● **Input**:
..............................

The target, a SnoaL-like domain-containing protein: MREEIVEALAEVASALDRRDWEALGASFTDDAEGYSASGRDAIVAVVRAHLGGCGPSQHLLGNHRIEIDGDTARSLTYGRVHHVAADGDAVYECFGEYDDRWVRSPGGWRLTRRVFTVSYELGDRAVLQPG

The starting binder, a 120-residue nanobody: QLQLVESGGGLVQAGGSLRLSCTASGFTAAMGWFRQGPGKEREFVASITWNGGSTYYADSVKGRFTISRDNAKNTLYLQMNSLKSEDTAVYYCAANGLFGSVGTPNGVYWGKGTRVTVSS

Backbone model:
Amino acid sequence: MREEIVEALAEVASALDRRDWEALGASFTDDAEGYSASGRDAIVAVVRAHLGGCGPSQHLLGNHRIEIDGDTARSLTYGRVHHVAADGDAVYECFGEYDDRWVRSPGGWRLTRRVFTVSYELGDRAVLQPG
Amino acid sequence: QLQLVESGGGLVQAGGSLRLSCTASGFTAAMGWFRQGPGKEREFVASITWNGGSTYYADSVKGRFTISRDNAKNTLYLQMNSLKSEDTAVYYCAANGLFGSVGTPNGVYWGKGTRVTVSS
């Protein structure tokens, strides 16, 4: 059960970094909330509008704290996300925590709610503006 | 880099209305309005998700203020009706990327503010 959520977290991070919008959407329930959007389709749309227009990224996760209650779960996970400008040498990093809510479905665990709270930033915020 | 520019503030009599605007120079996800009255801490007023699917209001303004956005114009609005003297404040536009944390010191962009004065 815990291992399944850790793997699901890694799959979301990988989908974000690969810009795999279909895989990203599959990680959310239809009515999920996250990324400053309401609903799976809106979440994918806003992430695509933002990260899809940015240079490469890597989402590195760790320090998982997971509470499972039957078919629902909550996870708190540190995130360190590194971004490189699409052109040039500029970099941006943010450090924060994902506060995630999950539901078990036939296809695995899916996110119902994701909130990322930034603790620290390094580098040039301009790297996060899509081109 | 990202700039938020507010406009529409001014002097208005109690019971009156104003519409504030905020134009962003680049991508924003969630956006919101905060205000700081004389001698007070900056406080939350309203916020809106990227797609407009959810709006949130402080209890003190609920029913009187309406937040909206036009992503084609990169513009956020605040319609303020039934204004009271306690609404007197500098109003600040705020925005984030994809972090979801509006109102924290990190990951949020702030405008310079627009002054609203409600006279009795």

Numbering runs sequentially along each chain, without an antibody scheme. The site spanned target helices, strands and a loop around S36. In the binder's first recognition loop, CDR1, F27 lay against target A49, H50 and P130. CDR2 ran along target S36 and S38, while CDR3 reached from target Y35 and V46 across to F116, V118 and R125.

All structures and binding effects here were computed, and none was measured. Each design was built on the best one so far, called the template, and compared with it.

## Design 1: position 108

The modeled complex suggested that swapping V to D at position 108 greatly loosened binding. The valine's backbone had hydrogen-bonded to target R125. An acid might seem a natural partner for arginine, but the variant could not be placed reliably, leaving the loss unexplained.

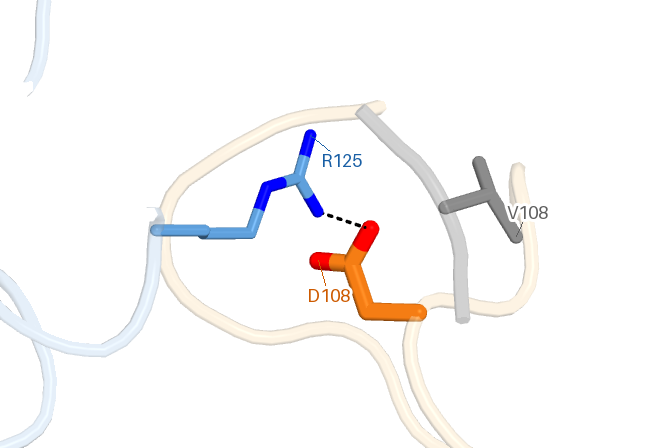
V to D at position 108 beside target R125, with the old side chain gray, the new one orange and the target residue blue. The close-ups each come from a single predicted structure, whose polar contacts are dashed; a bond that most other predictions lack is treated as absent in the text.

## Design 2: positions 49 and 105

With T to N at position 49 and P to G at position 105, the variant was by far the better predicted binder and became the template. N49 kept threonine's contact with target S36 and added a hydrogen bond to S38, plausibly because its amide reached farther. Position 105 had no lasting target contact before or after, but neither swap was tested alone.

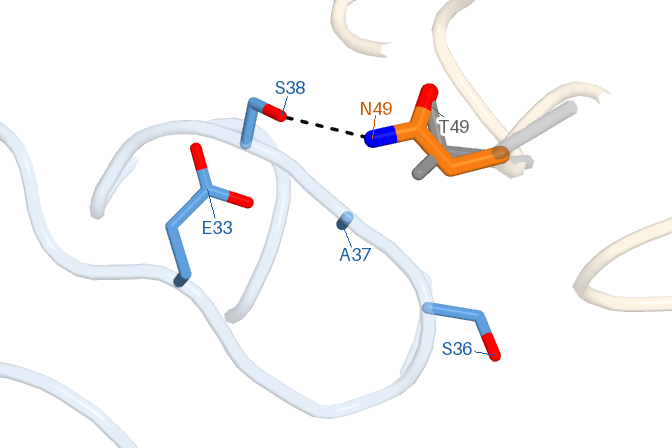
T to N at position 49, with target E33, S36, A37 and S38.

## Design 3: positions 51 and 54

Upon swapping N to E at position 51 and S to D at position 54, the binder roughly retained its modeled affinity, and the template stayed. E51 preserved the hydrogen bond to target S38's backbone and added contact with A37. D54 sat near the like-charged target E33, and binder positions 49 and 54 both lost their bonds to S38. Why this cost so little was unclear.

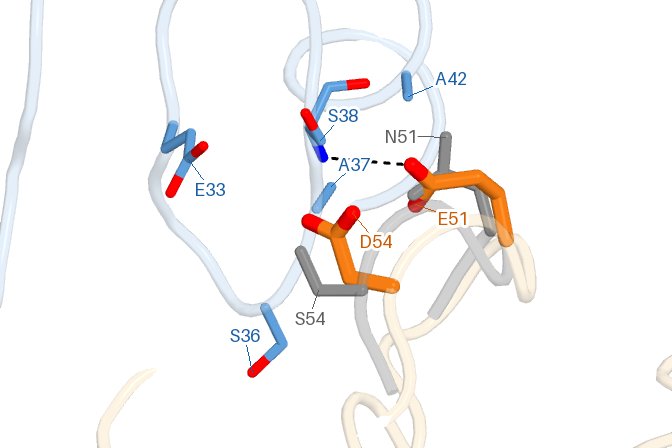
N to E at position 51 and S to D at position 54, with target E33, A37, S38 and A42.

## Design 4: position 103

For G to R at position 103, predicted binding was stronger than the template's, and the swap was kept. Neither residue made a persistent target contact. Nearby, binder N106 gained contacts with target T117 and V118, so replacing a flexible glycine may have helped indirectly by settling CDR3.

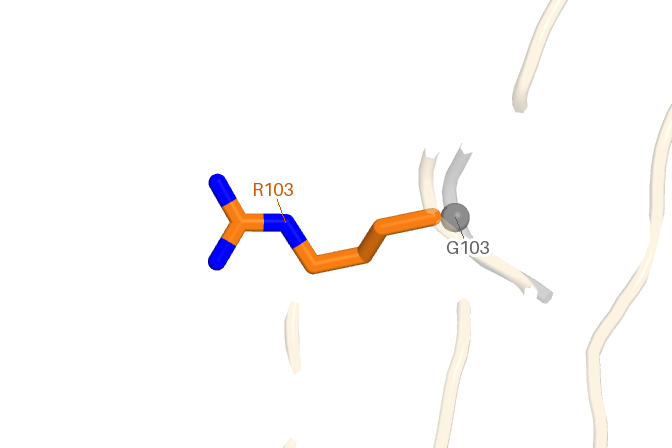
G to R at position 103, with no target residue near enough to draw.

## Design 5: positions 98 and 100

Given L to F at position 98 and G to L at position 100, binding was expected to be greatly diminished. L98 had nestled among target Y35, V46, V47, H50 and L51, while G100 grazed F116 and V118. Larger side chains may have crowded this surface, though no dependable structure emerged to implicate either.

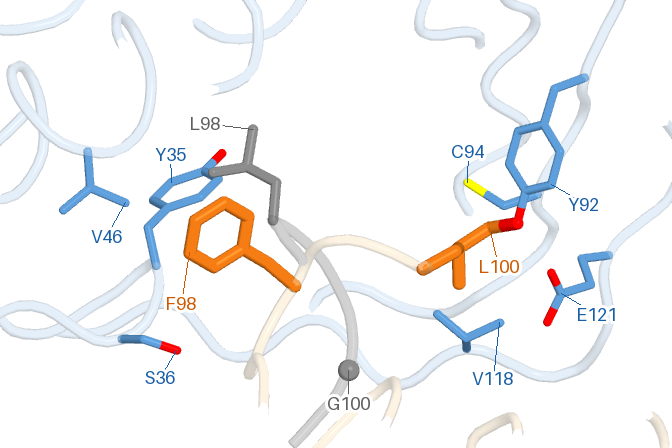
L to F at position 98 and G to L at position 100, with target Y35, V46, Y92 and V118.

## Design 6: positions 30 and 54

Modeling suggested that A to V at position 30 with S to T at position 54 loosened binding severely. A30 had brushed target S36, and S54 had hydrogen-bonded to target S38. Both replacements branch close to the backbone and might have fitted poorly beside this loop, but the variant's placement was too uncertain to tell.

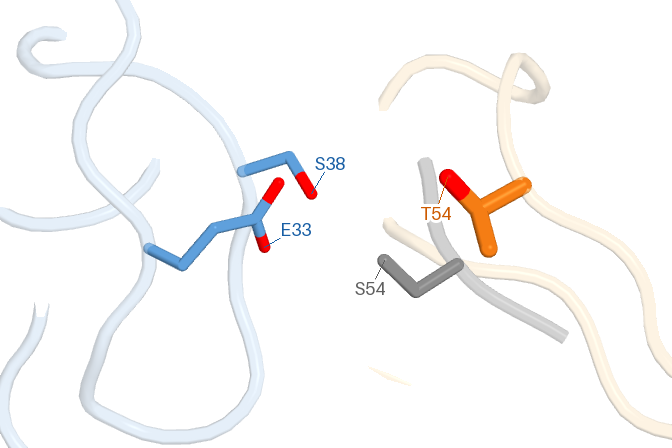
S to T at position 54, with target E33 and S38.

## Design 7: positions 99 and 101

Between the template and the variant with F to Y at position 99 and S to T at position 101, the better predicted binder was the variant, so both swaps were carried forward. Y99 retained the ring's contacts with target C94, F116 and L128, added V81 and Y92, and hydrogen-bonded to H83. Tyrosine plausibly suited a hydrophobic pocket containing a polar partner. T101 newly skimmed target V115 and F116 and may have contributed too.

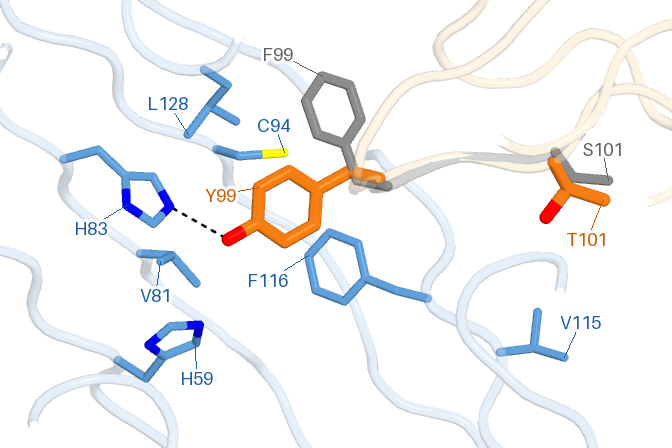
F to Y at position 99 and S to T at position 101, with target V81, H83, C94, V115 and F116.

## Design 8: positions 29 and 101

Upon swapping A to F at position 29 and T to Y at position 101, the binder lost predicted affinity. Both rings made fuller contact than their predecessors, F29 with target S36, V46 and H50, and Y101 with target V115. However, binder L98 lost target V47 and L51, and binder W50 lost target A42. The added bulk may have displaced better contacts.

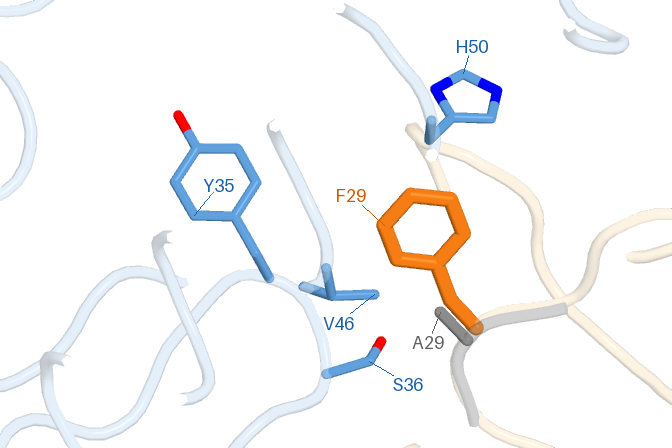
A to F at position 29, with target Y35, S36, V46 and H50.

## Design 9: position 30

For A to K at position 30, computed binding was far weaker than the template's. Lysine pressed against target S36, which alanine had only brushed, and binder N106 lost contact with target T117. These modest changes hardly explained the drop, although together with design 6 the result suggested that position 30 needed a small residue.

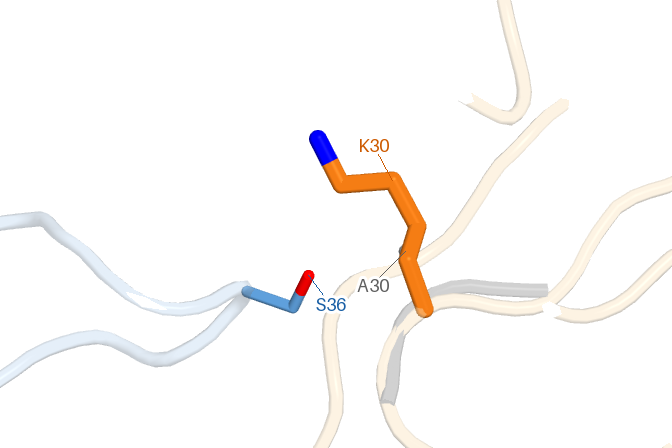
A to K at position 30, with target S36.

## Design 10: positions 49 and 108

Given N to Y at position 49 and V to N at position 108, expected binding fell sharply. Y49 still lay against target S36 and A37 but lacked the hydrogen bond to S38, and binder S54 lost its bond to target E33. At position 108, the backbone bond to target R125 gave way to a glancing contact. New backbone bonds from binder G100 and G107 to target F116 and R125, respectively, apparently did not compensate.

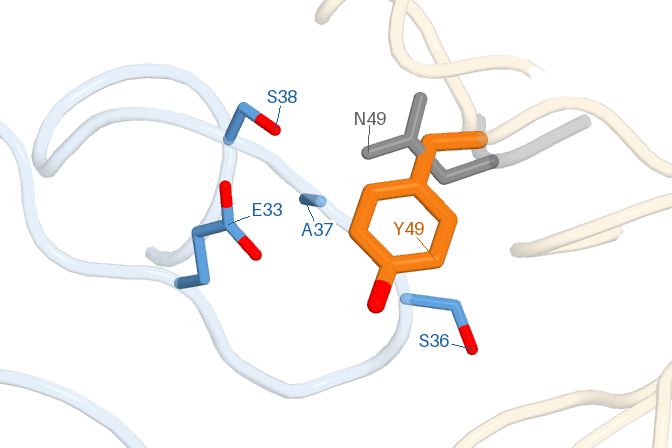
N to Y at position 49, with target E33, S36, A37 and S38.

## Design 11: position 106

..............................

● **Try it**:
Write out each entry exactly; any pictures stay out of the copy.

● **Response to the task**:
The target, a SnoaL-like domain-containing protein: MREEIVEALAEVASALDRRDWEALGASFTDDAEGYSASGRDAIVAVVRAHLGGCGPSQHLLGNHRIEIDGDTARSLTYGRVHHVAADGDAVYECFGEYDDRWVRSPGGWRLTRRVFTVSYELGDRAVLQPG

The starting binder, a 120-residue nanobody: QLQLVESGGGLVQAGGSLRLSCTASGFTAAMGWFRQGPGKEREFVASITWNGGSTYYADSVKGRFTISRDNAKNTLYLQMNSLKSEDTAVYYCAANGLFGSVGTPNGVYWGKGTRVTVSS

Backbone model:
Amino acid sequence: MREEIVEALAEVASALDRRDWEALGASFTDDAEGYSASGRDAIVAVVRAHLGGCGPSQHLLGNHRIEIDGDTARSLTYGRVHHVAADGDAVYECFGEYDDRWVRSPGGWRLTRRVFTVSYELGDRAVLQPG
Amino acid sequence: QLQLVESGGGLVQAGGSLRLSCTASGFTAAMGWFRQGPGKEREFVASITWNGGSTYYADSVKGRFTISRDNAKNTLYLQMNSLKSEDTAVYYCAANGLFGSVGTPNGVYWGKGTRVTVSS
């Protein structure tokens, strides 16, 4: 059960970094909330509008704290996300925590709610503006 | 880099209305309005998700203020009706990327503010 959520977290991070919008959407329930959007389709749309227009990224996760209650779960996970400008040498990093809510479905665990709270930033915020 | 520019503030009599605007120079996800009255801490007023699917209001303004956005114009609005003297404040536009944390010191962009004065 815990291992399944850790793997699901890694799959979301990988989908974000690969810009795999279909895989990203599959990680959310239809009515999920996250990324400053309401609903799976809106979440994918806003992430695509933002990260899809940015240079490469890597989402590195760790320090998982997971509470499972039957078919629902909550996870708190540190995130360190590194971004490189699409052109040039500029970099941006943010450090924060994902506060995630999950539901078990036939296809695995899916996110119902994701909130990322930034603790620290390094580098040039301009790297996060899509081109 | 990202700039938020507010406009529409001014002097208005109690019971009156104003519409504030905020134009962003680049991508924003969630956006919101905060205000700081004389001698007070900056406080939350309203916020809106990227797609407009959810709006949130402080209890003190609920029913009187309406937040909206036009992503084609990169513009956020605040319609303020039934204004009271306690609404007197500098109003600040705020925005984030994809972090979801509006109102924290990190990951949020702030405008310079627009002054609203409600006279009795």

Numbering runs sequentially along each chain, without an antibody scheme. The site spanned target helices, strands and a loop around S36. In the binder's first recognition loop, CDR1, F27 lay against target A49, H50 and P130. CDR2 ran along target S36 and S38, while CDR3 reached from target Y35 and V46 across to F116, V118 and R125.

All structures and binding effects here were computed, and none was measured. Each design was built on the best one so far, called the template, and compared with it.

## Design 1: position 108

The modeled complex suggested that swapping V to D at position 108 greatly loosened binding. The valine's backbone had hydrogen-bonded to target R125. An acid might seem a natural partner for arginine, but the variant could not be placed reliably, leaving the loss unexplained.

V to D at position 108 beside target R125, with the old side chain gray, the new one orange and the target residue blue. The close-ups each come from a single predicted structure, whose polar contacts are dashed; a bond that most other predictions lack is treated as absent in the text.

## Design 2: positions 49 and 105

With T to N at position 49 and P to G at position 105, the variant was by far the better predicted binder and became the template. N49 kept threonine's contact with target S36 and added a hydrogen bond to S38, plausibly because its amide reached farther. Position 105 had no lasting target contact before or after, but neither swap was tested alone.

T to N at position 49, with target E33, S36, A37 and S38.

## Design 3: positions 51 and 54

Upon swapping N to E at position 51 and S to D at position 54, the binder roughly retained its modeled affinity, and the template stayed. E51 preserved the hydrogen bond to target S38's backbone and added contact with A37. D54 sat near the like-charged target E33, and binder positions 49 and 54 both lost their bonds to S38. Why this cost so little was unclear.

N to E at position 51 and S to D at position 54, with target E33, A37, S38 and A42.

## Design 4: position 103

For G to R at position 103, predicted binding was stronger than the template's, and the swap was kept. Neither residue made a persistent target contact. Nearby, binder N106 gained contacts with target T117 and V118, so replacing a flexible glycine may have helped indirectly by settling CDR3.

G to R at position 103, with no target residue near enough to draw.

## Design 5: positions 98 and 100

Given L to F at position 98 and G to L at position 100, binding was expected to be greatly diminished. L98 had nestled among target Y35, V46, V47, H50 and L51, while G100 grazed F116 and V118. Larger side chains may have crowded this surface, though no dependable structure emerged to implicate either.

L to F at position 98 and G to L at position 100, with target Y35, V46, Y92 and V118.

## Design 6: positions 30 and 54

Modeling suggested that A to V at position 30 with S to T at position 54 loosened binding severely. A30 had brushed target S36, and S54 had hydrogen-bonded to target S38. Both replacements branch close to the backbone and might have fitted poorly beside this loop, but the variant's placement was too uncertain to tell.

S to T at position 54, with target E33 and S38.

## Design 7: positions 99 and 101

Between the template and the variant with F to Y at position 99 and S to T at position 101, the better predicted binder was the variant, so both swaps were carried forward. Y99 retained the ring's contacts with target C94, F116 and L128, added V81 and Y92, and hydrogen-bonded to H83. Tyrosine plausibly suited a hydrophobic pocket containing a polar partner. T101 newly skimmed target V115 and F116 and may have contributed too.

F to Y at position 99 and S to T at position 101, with target V81, H83, C94, V115 and F116.

## Design 8: positions 29 and 101

Upon swapping A to F at position 29 and T to Y at position 101, the binder lost predicted affinity. Both rings made fuller contact than their predecessors, F29 with target S36, V46 and H50, and Y101 with target V115. However, binder L98 lost target V47 and L51, and binder W50 lost target A42. The added bulk may have displaced better contacts.

A to F at position 29, with target Y35, S36, V46 and H50.

## Design 9: position 30

For A to K at position 30, computed binding was far weaker than the template's. Lysine pressed against target S36, which alanine had only brushed, and binder N106 lost contact with target T117. These modest changes hardly explained the drop, although together with design 6 the result suggested that position 30 needed a small residue.

A to K at position 30, with target S36.

## Design 10: positions 49 and 108

Given N to Y at position 49 and V to N at position 108, expected binding fell sharply. Y49 still lay against target S36 and A37 but lacked the hydrogen bond to S38, and binder S54 lost its bond to target E33. At position 108, the backbone bond to target R125 gave way to a glancing contact. New backbone bonds from binder G100 and G107 to target F116 and R125, respectively, apparently did not compensate.

N to Y at position 49, with target E33, S36, A37 and S38.

## Design 11: position 106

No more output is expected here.